On the other hand, to demonstrate how complex the situation is, and why Jardine’s (and everyone else’s) work is so speculative, it’s not like dissidents and marginalized people are going to stand up for a survey, and say, “Yes, here I am, and I’m subverting my own government’s policies.”
Oppression as a Service (OaaS)
Cryptophiliacs believe that they can ultimately beat out, or at least stay ahead of the authorities, whereas China has shown its great firewall to be fully capable of adapting to new technologies over time. China and others might also employ another tactic: persisting meta-information for long periods of time, until flaws in privacy-enhancing technology can be found.
This gives rise to a nefarious opportunity: Oppression as a Service. Just as good companies will often test out new technology in their own environments, and then sell it to others, so too could a country with a lot of experience at blocking or monitoring traffic. The price they charge might well depend on their aims. If profit is pure motive, some countries might balk at the price. But if ideology is the aim, common interest could be found.
For China, this could be a mere extension of its Belt and Road initiative. Cryptography does not stop oppression. But it may – paradoxically – stop some communication, as our current several Internets continue to fragment into the multiple Internets that former Google CEO Eric Schmidt raised in 2018 thought he was predicting (he was really observing).
Could the individual seeking to have a private conversation with a relative or partner fly under the radar of all of this state mechanism? Perhaps for now.

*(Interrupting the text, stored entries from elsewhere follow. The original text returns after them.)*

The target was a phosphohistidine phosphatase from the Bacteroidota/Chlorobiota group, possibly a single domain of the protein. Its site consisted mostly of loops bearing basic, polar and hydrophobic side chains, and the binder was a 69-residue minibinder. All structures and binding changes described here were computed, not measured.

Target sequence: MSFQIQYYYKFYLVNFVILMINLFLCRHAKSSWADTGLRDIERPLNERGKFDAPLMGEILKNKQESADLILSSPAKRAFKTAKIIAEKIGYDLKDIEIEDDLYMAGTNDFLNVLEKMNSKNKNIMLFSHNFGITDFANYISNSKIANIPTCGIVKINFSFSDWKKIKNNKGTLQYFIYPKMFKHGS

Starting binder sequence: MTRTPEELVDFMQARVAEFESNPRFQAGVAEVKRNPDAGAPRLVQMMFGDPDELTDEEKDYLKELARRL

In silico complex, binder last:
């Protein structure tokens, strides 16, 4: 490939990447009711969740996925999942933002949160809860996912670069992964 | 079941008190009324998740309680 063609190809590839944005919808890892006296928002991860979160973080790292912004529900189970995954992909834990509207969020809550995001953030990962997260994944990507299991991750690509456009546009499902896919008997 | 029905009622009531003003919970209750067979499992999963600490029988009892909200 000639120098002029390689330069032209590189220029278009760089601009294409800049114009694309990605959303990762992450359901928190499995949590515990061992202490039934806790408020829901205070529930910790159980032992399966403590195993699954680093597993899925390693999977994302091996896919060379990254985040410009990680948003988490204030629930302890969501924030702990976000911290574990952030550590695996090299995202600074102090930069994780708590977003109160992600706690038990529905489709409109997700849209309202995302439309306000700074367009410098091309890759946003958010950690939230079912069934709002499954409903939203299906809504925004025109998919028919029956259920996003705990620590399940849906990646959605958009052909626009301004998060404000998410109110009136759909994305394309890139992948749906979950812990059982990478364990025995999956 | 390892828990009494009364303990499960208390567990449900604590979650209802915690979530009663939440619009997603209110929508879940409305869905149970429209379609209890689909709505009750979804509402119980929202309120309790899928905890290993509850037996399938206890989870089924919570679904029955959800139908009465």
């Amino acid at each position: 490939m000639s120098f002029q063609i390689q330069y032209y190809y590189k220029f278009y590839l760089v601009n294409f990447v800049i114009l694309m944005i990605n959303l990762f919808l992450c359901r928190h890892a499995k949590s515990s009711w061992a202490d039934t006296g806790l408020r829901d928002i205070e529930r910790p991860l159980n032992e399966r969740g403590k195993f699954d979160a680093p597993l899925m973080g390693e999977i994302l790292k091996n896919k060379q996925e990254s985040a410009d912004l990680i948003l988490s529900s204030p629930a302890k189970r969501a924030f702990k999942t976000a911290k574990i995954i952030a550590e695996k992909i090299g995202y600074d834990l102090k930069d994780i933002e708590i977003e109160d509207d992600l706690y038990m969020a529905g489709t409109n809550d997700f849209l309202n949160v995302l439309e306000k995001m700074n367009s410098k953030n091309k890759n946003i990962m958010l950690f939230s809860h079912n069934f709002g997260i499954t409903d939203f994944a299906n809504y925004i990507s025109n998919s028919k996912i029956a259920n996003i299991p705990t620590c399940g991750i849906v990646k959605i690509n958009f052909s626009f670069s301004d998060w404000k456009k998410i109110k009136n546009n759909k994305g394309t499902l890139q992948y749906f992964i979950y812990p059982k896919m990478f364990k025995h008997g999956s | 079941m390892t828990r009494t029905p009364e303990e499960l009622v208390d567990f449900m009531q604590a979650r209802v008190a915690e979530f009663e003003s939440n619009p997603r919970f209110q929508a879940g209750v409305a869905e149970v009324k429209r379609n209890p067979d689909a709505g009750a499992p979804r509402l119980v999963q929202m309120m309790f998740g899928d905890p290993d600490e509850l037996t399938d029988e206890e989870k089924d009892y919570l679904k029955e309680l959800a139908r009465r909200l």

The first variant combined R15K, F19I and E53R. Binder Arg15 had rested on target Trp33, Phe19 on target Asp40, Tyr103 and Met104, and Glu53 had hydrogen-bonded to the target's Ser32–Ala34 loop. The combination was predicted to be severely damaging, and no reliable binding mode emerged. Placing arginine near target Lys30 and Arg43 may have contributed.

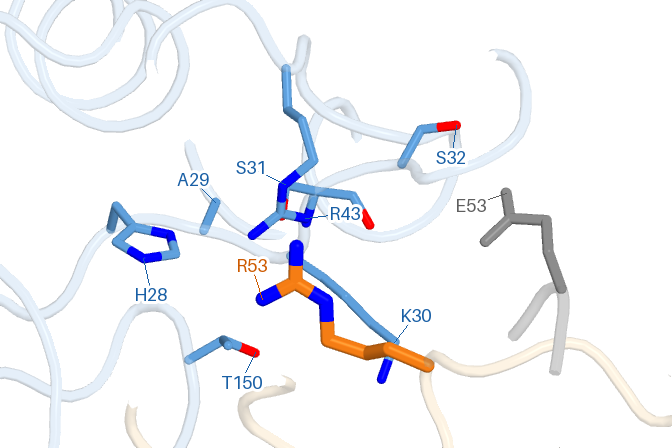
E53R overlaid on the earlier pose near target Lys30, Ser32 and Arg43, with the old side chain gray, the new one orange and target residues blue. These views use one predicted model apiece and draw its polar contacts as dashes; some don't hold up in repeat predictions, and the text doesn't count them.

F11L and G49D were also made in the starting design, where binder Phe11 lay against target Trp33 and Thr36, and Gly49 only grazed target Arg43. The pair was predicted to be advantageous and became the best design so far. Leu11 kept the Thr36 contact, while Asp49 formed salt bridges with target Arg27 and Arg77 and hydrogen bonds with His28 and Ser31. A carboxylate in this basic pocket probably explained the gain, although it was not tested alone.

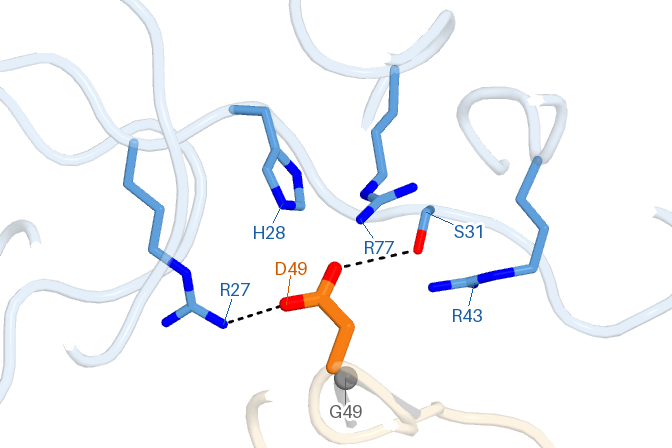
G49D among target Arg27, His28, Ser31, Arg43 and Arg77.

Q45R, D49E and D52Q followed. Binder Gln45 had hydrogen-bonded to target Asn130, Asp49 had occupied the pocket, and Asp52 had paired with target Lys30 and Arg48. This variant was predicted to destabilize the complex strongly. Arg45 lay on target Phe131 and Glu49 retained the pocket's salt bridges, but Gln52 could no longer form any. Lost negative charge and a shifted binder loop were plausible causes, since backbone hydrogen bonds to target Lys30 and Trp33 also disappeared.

VPN services for visitors to China thrive; but those same services are generally not available to Chinese residents, and the risks of being caught using them may far outweigh the benefits.
Re-establishing Trust: A Government Role?
In the meantime, cyber-losses continue to mount. Like any other technology, the genie is out of the bottle with encryption. But should services that make use of it be encouraged? When does its measurable utility become more a fetish?
By relying on cryptography we may be letting ourselves and others off the hook for their poor behavior. When a technical approach to enable free speech and privacy exists, who says to a miscreant country, “Don’t abuse your citizens”? At what point do we say that, regardless, and at what point do democracies not only take responsibility for their own governments’ bad behavior, but also press totalitarian regimes to protect their citizens?
The answer may lie in the trust models that underpin cryptography. It is not enough to encrypt traffic. If you do so, but don’t know who you are dealing with on the other end, all you have done is limited your exposure to that other end. But trusting that other end requires common norms to be set and enforced. Will you buy your medicines from just anyone? And if you do and they turn out to be poisons, what is your redress? You have none if you cannot establish rules of the Internet road. In other words, governance.
Maybe It’s On Us
Absent the sort of very intrusive government regulation that China imposes, the one argument that cryptophiliacs have in their pocket that may be difficult for anyone to surmount is the idea that, with the right tools, the individual gets to decide this issue, and not any form of collective. That’s no form of governance. At that point we had better all be cryptophiliacs.
We as individuals have a responsibility to decide the impact of our decisions. If buying a bitcoin is going to encourage more waste and prop up criminals, maybe we had best not. That’s the easy call. The hard call is how we support human rights while at the same time being able to stop attacks on our infrastructure, where people can die as a result, but for different reasons.
Editorial note: I had initially misspelled cryptophilia. Thanks to Elizabeth Zwicky for pointing out this mistake.